When she lists the mountains from home she talks more slowly: the Lower Tatra, the Beskids, which flow into the Eastern Carpathians, by the headwaters of the river Tisza. My village is called Lugi, she says, a poor village stashed away near Kaschau. There the mountains stare down through our heads until we die. The people who stay are given to brooding. Many move away. That’s why I left, to attend the conservatory in Prague.

The cooling tower is a tall matron, wearing her dark wooden casing like a corset. The white clouds pass through her narrow waist and rise out of her mouth day and night. And they move away, like the people leaving Bea Zakel’s mountains.

I tell Bea about the mountains around Transylvania, which are also part of the Carpathians, I say. Except our mountains have deep, round lakes. People call them sea-eyes, and they’re so deep that their bottoms connect to the Black Sea far underground. When you stare into a mountain lake you have your feet on the mountain and your eyes in the sea. My grandfather says that far below the earth the Carpathians are carrying the Black Sea on their arm.

Then Bea talks about Artur Prikulitsch, how he’s part of her childhood. That he comes from the same village and lived on the same street and even sat at the same desk with her in school. When they played together she had to be the horse and Tur was the coachman. The street was steep, and one day she fell and though she didn’t realize it until later, she had broken her foot. Tur goaded her on with his whip and claimed that she was just pretending to be in pain because she didn’t want to be his horse anymore. Whenever she played with Tur he was always a sadist, she says, and I tell her about the Millipede Game. The children were divided into two millipedes. One was supposed to pull the other across a chalked line in order to eat it. In each of the millipedes the children were told to put their arms around each other’s waists and pull with all their strength. We were practically torn apart, I got bruises on my hips and a dislocated shoulder.

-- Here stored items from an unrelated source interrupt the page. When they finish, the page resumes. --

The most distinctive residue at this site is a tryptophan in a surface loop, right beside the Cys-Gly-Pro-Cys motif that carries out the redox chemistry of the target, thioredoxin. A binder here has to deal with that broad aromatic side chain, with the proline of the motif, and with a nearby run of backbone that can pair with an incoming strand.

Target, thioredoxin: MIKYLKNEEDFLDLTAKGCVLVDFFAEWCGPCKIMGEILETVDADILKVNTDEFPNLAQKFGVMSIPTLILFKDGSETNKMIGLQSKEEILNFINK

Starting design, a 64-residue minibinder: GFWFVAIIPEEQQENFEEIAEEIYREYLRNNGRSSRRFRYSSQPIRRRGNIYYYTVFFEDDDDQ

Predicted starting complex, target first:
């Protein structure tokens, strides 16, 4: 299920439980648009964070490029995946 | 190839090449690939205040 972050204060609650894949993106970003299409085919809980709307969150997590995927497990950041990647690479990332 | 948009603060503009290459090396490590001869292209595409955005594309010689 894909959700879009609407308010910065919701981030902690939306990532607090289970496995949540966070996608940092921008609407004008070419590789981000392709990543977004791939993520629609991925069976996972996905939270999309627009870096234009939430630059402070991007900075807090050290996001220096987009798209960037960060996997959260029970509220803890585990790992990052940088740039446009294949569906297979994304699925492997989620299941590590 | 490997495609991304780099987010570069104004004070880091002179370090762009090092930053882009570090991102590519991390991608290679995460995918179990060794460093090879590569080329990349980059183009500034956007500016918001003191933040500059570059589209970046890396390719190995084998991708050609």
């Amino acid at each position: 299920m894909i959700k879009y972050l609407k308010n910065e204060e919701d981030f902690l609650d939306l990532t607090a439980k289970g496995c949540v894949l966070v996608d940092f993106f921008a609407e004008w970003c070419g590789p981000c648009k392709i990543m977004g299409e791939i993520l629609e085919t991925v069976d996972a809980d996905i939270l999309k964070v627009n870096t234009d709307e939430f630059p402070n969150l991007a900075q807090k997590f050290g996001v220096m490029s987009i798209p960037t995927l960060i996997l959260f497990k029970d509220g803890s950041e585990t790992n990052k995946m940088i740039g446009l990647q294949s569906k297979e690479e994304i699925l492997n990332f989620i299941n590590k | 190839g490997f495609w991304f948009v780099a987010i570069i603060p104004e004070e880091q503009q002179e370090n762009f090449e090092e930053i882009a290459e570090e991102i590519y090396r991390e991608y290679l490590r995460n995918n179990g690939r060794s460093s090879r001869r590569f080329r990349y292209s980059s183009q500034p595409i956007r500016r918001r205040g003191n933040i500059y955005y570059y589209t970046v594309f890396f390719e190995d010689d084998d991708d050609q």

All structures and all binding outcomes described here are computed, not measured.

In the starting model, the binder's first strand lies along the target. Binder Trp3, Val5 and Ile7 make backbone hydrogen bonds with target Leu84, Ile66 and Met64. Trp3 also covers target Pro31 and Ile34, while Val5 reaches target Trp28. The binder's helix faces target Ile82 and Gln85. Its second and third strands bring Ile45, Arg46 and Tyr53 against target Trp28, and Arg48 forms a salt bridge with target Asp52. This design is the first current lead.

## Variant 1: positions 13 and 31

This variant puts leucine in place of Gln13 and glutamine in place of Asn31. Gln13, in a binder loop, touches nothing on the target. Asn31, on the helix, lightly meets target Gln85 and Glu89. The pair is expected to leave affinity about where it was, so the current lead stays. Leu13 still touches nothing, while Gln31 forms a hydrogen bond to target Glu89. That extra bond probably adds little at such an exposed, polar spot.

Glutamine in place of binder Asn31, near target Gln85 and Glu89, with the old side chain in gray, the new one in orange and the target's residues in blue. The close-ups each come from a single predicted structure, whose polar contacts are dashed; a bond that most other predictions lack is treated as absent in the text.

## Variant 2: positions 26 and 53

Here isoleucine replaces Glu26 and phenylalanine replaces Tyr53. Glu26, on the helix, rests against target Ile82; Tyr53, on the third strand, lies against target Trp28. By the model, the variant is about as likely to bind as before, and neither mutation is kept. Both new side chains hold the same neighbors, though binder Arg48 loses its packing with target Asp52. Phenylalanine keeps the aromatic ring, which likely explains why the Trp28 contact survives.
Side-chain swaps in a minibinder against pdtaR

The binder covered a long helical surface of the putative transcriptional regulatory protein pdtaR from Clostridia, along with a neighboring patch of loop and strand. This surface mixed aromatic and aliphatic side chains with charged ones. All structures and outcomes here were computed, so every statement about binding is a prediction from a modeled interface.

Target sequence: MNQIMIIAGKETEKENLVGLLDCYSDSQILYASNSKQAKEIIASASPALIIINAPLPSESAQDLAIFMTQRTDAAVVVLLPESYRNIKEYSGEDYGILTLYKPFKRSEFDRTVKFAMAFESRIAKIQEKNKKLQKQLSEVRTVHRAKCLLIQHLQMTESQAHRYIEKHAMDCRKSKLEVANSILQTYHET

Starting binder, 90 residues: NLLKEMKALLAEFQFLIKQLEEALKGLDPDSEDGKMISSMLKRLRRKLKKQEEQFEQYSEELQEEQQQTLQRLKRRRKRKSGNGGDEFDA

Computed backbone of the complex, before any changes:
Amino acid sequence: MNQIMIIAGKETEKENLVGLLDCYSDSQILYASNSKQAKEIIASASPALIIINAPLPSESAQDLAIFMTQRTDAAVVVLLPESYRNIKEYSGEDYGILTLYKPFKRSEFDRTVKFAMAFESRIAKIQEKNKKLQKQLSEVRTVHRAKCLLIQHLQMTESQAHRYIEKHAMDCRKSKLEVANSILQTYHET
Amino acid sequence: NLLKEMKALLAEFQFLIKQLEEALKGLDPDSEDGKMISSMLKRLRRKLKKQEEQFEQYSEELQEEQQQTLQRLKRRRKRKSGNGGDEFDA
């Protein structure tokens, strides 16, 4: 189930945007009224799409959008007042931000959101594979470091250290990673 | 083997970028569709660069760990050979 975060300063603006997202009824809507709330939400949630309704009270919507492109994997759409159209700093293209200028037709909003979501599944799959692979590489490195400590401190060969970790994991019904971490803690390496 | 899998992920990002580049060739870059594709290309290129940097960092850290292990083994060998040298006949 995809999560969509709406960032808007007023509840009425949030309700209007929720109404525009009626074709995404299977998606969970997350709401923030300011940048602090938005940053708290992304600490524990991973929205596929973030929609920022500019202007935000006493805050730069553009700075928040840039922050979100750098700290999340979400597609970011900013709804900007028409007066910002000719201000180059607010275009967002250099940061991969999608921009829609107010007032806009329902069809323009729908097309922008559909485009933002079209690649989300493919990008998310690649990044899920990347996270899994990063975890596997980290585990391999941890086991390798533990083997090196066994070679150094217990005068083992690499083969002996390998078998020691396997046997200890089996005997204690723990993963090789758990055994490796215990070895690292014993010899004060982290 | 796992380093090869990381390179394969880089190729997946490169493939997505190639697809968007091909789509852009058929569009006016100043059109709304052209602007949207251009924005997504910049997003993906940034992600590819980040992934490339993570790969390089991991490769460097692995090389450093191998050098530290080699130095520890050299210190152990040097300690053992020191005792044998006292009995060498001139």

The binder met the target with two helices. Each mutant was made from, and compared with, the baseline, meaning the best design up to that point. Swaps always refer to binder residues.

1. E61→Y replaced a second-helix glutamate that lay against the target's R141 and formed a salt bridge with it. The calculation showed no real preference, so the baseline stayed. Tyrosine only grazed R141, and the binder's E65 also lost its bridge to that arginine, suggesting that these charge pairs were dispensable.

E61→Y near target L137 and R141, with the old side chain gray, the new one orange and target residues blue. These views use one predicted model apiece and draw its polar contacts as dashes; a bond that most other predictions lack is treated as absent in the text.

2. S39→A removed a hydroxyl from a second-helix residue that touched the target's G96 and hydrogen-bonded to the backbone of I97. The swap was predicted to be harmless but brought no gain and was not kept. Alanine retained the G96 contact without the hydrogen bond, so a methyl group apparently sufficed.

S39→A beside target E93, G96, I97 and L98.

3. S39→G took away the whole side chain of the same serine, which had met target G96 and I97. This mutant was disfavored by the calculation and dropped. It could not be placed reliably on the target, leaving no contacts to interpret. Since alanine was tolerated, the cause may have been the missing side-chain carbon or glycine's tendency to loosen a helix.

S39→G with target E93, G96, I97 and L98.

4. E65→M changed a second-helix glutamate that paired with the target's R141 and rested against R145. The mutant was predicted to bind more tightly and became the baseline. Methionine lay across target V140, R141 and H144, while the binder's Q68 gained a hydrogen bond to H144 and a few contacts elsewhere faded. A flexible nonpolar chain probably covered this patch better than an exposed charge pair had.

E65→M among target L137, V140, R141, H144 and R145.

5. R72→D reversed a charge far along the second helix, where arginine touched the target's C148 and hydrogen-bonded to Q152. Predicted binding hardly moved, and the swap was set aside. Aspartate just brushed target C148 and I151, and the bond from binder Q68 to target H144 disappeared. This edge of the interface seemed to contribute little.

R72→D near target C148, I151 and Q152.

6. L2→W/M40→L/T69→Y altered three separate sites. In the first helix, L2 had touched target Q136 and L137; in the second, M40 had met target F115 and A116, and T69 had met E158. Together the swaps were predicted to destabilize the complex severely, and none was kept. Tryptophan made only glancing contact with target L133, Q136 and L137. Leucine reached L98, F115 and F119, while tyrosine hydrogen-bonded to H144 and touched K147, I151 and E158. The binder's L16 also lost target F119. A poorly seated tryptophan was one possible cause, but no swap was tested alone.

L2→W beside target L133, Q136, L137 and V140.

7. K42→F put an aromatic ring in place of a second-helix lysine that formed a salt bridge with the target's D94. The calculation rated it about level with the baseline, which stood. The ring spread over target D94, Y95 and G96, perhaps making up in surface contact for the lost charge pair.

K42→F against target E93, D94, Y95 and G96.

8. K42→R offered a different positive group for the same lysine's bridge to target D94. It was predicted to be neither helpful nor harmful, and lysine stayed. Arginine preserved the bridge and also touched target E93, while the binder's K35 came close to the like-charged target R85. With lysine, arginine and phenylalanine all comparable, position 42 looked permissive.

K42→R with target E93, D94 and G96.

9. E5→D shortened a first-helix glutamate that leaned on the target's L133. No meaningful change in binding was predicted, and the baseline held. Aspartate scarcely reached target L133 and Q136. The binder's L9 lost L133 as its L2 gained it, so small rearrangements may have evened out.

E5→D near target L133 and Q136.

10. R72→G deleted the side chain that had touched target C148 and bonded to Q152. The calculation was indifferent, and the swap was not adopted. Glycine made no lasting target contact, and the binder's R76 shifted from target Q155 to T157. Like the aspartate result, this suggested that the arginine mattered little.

I’m not a horse, and you’re not a millipede, says Bea. If you are what you play, you’re bound to get punished for it, that might as well be a law. And you can never escape the law, even if you move to Prague. Or to a camp, I say. Yes, because Tur moves with you, says Bea. He also left our village and went off to Prague to study. At first he wanted to become a missionary but ended up switching to business instead. You know, the laws of the small village, and even the laws of Prague, are strict, says Bea. That’s why you can’t escape them, because they were made by strict people.

Once again Bea lets her eyes slide into a sidelong glance and she says:

I love people who are strict.

At least one of them, I think, but I have to hold my tongue, because she lives off this strictness, and her strict person has given her this job in the clothes room, which is a lot nicer than what he’s assigned to me. She complains about Tur Prikulitsch, she wants to live like him but still be one of us. When she talks fast she sometimes comes close to denying the difference between us and her. But at the last moment she slips back into her safe place. Maybe it’s her sense of safety that causes her eyes to drift. It’s possible that she’s always thinking about her privileged position when she talks with me. And that she talks so much because in addition to her strict person, she wants to have a little freedom—freedom he doesn’t know about. Or maybe she’s coaxing me out of my reserve, maybe she confides everything we talk about to him.